## [Task instructions]
Each line of the listing below, from the very first to the one that contains "structure tokens, strides", is to be retyped exactly as it stands.

## [Data to examine]
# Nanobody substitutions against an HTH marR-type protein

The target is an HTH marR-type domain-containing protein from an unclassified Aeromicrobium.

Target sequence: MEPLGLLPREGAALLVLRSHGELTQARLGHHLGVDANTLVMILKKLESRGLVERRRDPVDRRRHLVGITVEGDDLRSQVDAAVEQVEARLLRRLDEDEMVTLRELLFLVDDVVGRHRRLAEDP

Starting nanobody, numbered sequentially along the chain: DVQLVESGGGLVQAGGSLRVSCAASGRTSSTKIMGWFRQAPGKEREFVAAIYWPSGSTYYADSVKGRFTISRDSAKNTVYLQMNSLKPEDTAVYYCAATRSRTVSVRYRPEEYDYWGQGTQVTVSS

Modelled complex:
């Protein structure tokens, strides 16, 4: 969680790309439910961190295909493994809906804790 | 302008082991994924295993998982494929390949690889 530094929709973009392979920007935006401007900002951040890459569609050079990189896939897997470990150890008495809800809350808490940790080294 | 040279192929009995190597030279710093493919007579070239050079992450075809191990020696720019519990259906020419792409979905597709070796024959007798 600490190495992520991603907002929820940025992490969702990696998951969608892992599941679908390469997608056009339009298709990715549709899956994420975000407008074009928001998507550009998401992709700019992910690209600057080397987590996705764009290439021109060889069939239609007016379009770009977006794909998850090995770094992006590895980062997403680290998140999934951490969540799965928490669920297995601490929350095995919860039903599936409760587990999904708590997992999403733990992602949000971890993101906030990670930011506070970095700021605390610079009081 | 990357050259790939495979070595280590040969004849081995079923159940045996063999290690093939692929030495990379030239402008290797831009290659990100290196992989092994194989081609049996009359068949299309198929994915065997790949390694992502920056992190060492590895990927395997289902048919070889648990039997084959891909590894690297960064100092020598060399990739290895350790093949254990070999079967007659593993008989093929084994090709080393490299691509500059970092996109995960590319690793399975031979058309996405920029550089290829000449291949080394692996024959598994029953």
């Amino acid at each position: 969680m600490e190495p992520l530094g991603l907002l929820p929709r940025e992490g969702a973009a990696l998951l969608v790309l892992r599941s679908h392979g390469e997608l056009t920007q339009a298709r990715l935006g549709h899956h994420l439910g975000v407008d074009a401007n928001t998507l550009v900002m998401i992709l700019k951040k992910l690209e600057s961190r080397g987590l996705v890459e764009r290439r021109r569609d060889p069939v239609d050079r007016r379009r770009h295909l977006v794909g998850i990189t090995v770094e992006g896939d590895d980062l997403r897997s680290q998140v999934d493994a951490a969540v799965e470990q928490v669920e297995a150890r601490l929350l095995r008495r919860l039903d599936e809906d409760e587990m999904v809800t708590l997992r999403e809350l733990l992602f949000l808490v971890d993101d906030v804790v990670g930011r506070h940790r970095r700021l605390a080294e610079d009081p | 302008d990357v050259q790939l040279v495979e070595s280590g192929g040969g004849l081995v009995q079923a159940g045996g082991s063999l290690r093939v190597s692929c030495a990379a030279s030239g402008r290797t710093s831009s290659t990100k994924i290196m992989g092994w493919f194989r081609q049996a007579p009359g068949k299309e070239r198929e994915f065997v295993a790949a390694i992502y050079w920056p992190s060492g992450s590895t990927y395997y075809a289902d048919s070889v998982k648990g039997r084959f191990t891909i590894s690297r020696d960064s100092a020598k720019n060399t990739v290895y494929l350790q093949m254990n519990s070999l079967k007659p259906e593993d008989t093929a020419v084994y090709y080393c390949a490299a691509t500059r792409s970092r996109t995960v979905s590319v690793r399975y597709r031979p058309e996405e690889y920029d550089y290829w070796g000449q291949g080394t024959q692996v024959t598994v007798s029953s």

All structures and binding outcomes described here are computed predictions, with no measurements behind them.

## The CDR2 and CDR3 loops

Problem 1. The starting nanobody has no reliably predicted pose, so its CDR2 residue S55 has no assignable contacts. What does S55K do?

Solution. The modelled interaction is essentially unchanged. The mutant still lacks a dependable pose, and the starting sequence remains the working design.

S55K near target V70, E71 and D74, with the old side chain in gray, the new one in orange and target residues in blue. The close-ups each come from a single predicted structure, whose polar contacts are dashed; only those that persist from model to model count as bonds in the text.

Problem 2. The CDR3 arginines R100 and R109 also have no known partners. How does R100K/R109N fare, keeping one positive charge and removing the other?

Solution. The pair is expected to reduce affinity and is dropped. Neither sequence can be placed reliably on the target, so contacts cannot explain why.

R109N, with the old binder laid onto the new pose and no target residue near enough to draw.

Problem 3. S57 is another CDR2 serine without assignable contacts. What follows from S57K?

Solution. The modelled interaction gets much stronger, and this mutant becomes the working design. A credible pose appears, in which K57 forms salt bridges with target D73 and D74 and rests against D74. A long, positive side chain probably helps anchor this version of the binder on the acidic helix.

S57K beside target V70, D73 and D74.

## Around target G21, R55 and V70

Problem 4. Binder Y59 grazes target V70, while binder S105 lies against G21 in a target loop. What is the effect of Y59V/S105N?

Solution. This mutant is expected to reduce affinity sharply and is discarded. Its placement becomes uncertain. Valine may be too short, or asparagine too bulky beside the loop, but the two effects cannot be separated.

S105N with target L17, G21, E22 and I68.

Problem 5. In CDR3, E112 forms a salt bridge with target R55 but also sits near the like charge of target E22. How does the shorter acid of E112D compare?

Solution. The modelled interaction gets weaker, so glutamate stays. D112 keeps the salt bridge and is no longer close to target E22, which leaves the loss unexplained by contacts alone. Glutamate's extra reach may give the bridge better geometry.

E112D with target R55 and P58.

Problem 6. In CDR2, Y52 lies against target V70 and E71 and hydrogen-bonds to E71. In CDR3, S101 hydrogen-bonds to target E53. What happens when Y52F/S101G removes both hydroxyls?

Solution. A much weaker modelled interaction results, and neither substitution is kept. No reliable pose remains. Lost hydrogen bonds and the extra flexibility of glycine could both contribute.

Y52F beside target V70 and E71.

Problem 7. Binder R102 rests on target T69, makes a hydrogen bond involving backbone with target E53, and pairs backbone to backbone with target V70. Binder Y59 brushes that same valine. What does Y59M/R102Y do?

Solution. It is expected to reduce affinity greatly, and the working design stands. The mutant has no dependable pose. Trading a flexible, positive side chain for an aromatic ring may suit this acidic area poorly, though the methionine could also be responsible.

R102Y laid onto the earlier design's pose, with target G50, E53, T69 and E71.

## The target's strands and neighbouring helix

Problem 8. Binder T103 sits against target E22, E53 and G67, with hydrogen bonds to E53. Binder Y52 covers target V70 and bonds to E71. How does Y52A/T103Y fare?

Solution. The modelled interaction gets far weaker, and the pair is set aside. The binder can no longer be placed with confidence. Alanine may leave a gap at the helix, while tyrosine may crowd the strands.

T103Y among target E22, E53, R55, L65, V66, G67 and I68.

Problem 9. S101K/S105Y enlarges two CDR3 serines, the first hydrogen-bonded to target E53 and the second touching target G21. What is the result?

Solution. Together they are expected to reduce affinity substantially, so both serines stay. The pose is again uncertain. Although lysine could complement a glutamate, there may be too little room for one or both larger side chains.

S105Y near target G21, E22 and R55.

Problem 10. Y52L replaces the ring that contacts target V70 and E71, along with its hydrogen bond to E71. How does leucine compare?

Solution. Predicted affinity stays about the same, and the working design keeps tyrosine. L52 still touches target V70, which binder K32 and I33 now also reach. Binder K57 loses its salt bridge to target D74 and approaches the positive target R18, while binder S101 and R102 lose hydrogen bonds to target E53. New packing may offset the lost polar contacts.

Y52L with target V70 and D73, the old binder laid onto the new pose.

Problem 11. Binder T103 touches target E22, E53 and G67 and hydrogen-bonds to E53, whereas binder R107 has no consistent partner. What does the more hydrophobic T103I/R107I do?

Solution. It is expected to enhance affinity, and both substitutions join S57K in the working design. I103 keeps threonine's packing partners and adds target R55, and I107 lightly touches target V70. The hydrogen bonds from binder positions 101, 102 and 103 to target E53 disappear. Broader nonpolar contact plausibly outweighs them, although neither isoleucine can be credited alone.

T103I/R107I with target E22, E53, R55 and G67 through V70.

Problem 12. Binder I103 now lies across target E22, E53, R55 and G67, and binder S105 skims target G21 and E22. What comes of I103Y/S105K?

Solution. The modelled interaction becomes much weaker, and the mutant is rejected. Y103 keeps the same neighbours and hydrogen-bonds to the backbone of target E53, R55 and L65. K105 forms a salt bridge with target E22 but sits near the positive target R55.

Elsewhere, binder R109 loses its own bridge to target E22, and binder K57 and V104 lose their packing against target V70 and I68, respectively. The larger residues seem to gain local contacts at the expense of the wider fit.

## [Solution]
# Nanobody substitutions against an HTH marR-type protein

The target is an HTH marR-type domain-containing protein from an unclassified Aeromicrobium.

Target sequence: MEPLGLLPREGAALLVLRSHGELTQARLGHHLGVDANTLVMILKKLESRGLVERRRDPVDRRRHLVGITVEGDDLRSQVDAAVEQVEARLLRRLDEDEMVTLRELLFLVDDVVGRHRRLAEDP

Starting nanobody, numbered sequentially along the chain: DVQLVESGGGLVQAGGSLRVSCAASGRTSSTKIMGWFRQAPGKEREFVAAIYWPSGSTYYADSVKGRFTISRDSAKNTVYLQMNSLKPEDTAVYYCAATRSRTVSVRYRPEEYDYWGQGTQVTVSS

Modelled complex:
């Protein structure tokens, strides 16, 4: 969680790309439910961190295909493994809906804790 | 302008082991994924295993998982494929390949690889 530094929709973009392979920007935006401007900002951040890459569609050079990189896939897997470990150890008495809800809350808490940790080294 | 040279192929009995190597030279710093493919007579070239050079992450075809191990020696720019519990259906020419792409979905597709070796024959007798 600490190495992520991603907002929820940025992490969702990696998951969608892992599941679908390469997608056009339009298709990715549709899956994420975000407008074009928001998507550009998401992709700019992910690209600057080397987590996705764009290439021109060889069939239609007016379009770009977006794909998850090995770094992006590895980062997403680290998140999934951490969540799965928490669920297995601490929350095995919860039903599936409760587990999904708590997992999403733990992602949000971890993101906030990670930011506070970095700021605390610079009081 | 990357050259790939495979070595280590040969004849081995079923159940045996063999290690093939692929030495990379030239402008290797831009290659990100290196992989092994194989081609049996009359068949299309198929994915065997790949390694992502920056992190060492590895990927395997289902048919070889648990039997084959891909590894690297960064100092020598060399990739290895350790093949254990070999079967007659593993008989093929084994090709080393490299691509500059970092996109995960590319690793399975031979058309996405920029550089290829000449291949080394692996024959598994029953």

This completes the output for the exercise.